Combinational logic circuits based on a power- and area-efficient memristor with low variability

The saturation of complementary metal–oxide–semiconductor (CMOS) technology in terms of area and power efficiency has given rise to advanced research on nanodevices. Memristors and their switching properties facilitate the implementation of various combinational logics and neural networks by potential replacement of the existing CMOS technology for edge computing devices. This work presents the design, implementation, and performance evaluation of memristor-based combinational logic circuits including adders, subtractors, and decoders via MATLAB Simulink and Cadence Virtuoso.
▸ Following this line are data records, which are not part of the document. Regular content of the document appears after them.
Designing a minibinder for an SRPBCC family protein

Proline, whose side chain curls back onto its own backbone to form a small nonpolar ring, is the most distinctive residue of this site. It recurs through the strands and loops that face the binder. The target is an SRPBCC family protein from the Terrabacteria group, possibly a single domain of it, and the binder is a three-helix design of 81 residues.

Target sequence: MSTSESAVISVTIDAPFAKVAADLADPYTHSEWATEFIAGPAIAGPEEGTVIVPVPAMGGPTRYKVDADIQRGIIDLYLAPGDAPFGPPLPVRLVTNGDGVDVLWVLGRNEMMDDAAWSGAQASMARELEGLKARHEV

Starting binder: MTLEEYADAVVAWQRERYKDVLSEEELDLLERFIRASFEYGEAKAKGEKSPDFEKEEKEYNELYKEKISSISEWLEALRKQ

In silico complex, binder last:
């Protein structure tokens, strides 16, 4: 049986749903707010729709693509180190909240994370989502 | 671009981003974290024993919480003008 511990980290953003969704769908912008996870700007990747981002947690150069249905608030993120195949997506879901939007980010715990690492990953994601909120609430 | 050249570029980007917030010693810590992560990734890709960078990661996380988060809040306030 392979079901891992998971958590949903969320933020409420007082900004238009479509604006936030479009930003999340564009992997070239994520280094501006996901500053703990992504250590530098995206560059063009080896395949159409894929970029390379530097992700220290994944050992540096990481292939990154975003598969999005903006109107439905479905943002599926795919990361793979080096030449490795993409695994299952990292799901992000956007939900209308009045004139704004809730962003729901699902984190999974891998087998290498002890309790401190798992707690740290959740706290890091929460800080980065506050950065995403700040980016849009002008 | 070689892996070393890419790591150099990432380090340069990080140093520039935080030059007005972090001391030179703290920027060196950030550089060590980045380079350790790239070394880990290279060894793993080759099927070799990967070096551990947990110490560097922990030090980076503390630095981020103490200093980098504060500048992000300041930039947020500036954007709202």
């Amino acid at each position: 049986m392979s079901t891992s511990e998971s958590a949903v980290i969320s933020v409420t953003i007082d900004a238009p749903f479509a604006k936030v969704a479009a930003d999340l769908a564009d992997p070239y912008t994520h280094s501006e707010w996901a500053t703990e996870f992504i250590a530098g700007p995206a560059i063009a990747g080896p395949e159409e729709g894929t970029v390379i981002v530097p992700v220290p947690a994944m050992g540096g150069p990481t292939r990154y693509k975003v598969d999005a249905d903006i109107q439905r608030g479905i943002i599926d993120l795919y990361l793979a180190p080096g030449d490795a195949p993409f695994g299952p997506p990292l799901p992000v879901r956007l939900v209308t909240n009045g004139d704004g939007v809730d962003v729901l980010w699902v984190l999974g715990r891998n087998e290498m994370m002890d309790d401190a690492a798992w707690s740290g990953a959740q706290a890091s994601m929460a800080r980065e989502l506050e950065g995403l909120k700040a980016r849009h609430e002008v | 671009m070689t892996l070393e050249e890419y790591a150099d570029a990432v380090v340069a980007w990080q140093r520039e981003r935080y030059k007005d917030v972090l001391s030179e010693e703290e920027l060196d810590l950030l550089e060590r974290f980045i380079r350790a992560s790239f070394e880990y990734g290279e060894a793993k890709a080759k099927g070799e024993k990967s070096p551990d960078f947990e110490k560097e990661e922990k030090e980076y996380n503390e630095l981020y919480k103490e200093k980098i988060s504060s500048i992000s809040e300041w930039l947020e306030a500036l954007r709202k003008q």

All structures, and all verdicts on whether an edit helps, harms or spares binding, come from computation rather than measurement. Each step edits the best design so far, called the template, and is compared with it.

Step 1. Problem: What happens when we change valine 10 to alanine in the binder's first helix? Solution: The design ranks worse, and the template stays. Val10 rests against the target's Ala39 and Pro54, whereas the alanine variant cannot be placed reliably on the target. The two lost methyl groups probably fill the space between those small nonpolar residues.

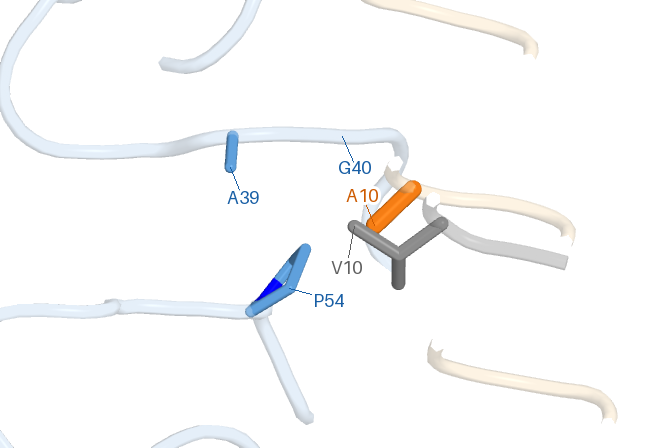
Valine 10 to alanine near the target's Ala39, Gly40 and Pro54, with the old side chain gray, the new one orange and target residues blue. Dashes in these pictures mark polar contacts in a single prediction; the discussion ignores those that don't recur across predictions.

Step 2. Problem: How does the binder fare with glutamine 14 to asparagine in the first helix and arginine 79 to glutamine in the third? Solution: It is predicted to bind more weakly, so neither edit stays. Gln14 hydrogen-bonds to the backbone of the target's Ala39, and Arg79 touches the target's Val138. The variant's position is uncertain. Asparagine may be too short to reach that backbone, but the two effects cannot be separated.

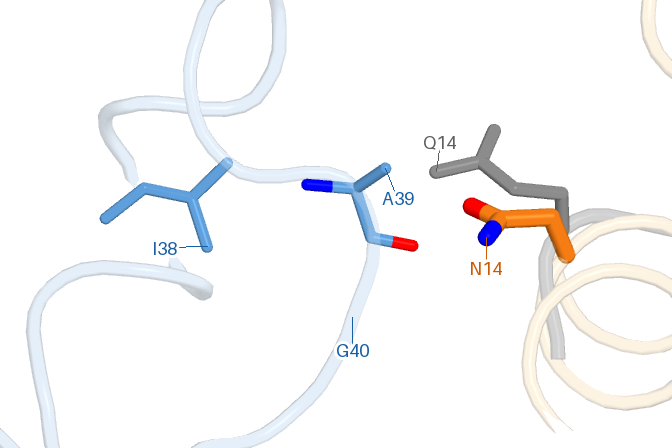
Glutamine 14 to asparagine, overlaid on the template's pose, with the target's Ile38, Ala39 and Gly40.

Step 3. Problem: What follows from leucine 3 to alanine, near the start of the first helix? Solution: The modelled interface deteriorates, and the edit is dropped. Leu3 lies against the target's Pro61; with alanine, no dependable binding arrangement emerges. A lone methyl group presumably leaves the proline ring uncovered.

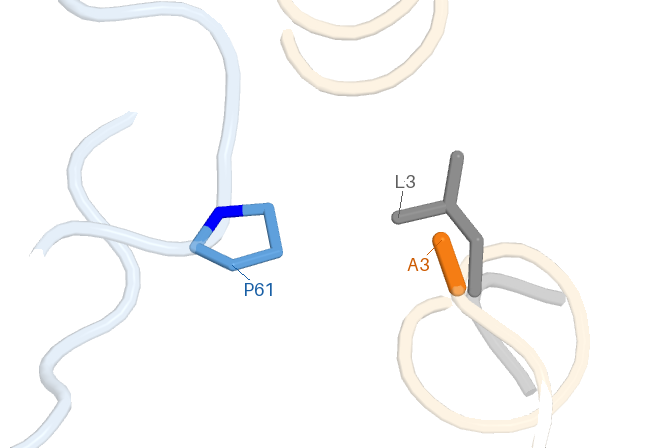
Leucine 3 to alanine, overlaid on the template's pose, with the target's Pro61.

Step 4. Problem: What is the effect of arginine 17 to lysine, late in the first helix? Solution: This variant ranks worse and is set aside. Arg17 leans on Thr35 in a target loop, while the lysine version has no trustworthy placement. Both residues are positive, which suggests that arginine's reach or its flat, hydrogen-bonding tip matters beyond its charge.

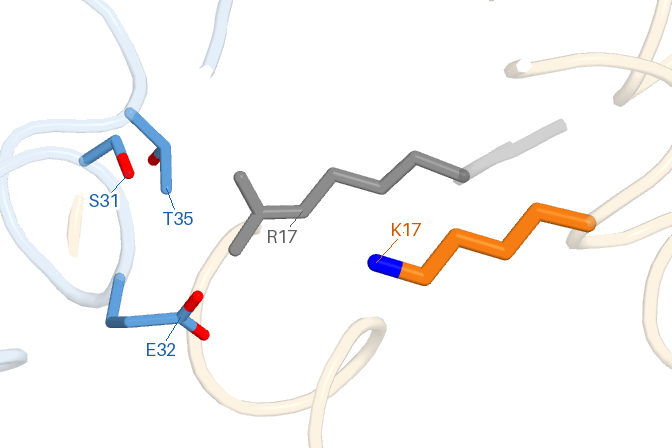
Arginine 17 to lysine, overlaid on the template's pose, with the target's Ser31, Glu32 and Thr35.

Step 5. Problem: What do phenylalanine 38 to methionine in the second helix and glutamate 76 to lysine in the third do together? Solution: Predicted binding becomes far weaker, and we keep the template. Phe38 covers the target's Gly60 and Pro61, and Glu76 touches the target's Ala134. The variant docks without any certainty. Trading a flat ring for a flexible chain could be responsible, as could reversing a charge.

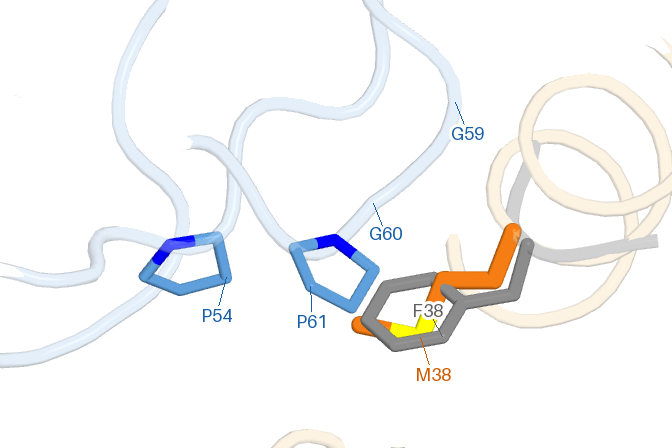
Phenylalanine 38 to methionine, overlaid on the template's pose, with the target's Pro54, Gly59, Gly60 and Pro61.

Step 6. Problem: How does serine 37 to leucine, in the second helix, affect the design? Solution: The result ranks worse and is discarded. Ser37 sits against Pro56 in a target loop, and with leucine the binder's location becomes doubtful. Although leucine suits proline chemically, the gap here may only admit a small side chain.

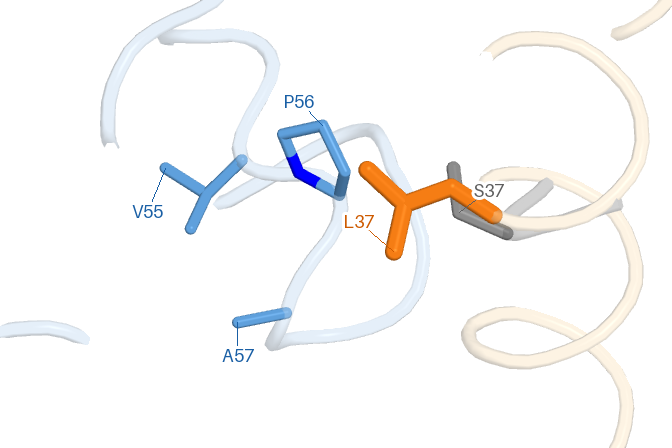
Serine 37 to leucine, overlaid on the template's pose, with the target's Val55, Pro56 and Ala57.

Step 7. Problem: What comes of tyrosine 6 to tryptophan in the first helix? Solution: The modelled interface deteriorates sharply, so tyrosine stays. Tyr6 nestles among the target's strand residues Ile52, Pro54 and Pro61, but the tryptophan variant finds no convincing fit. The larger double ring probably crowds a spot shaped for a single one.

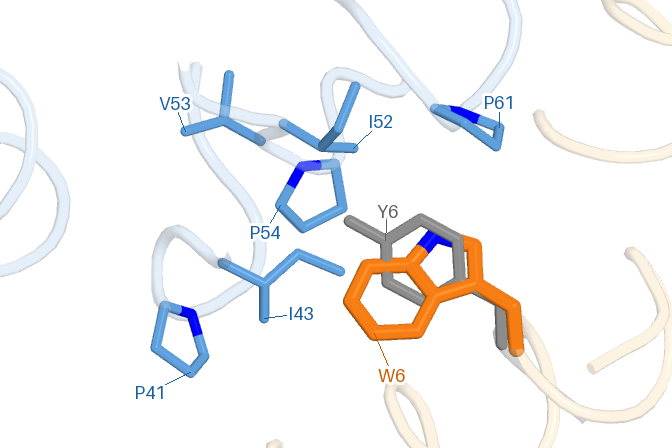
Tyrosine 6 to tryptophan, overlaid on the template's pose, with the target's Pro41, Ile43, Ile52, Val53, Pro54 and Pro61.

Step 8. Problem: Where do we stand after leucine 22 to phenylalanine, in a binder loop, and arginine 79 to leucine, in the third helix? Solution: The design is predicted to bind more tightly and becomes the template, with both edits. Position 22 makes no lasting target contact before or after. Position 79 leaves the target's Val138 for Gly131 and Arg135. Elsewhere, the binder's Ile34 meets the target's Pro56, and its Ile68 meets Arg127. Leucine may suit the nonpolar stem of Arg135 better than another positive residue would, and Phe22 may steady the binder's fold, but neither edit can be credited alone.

In this work, we propose an optimized design of memristor-based combinational logic circuits and conduct a comparative study with the conventional method. The proposed memristor model is thoroughly validated experimentally for a high-density Y 2 O 3 -based memristive crossbar array and shows ultralow values in device-to-device and cycle-to-cycle variability. The power calculated from these circuits is reduced by more than 90% as compared to conventional CMOS technology implemented in Cadence Virtuoso. Moreover, the number of components utilized in the memristor-based logic circuits is significantly reduced in comparison to existing CMOS technology, which makes it more area-efficient and opens new avenues for the design and implementation of complex logic circuitry in few-micrometer scale.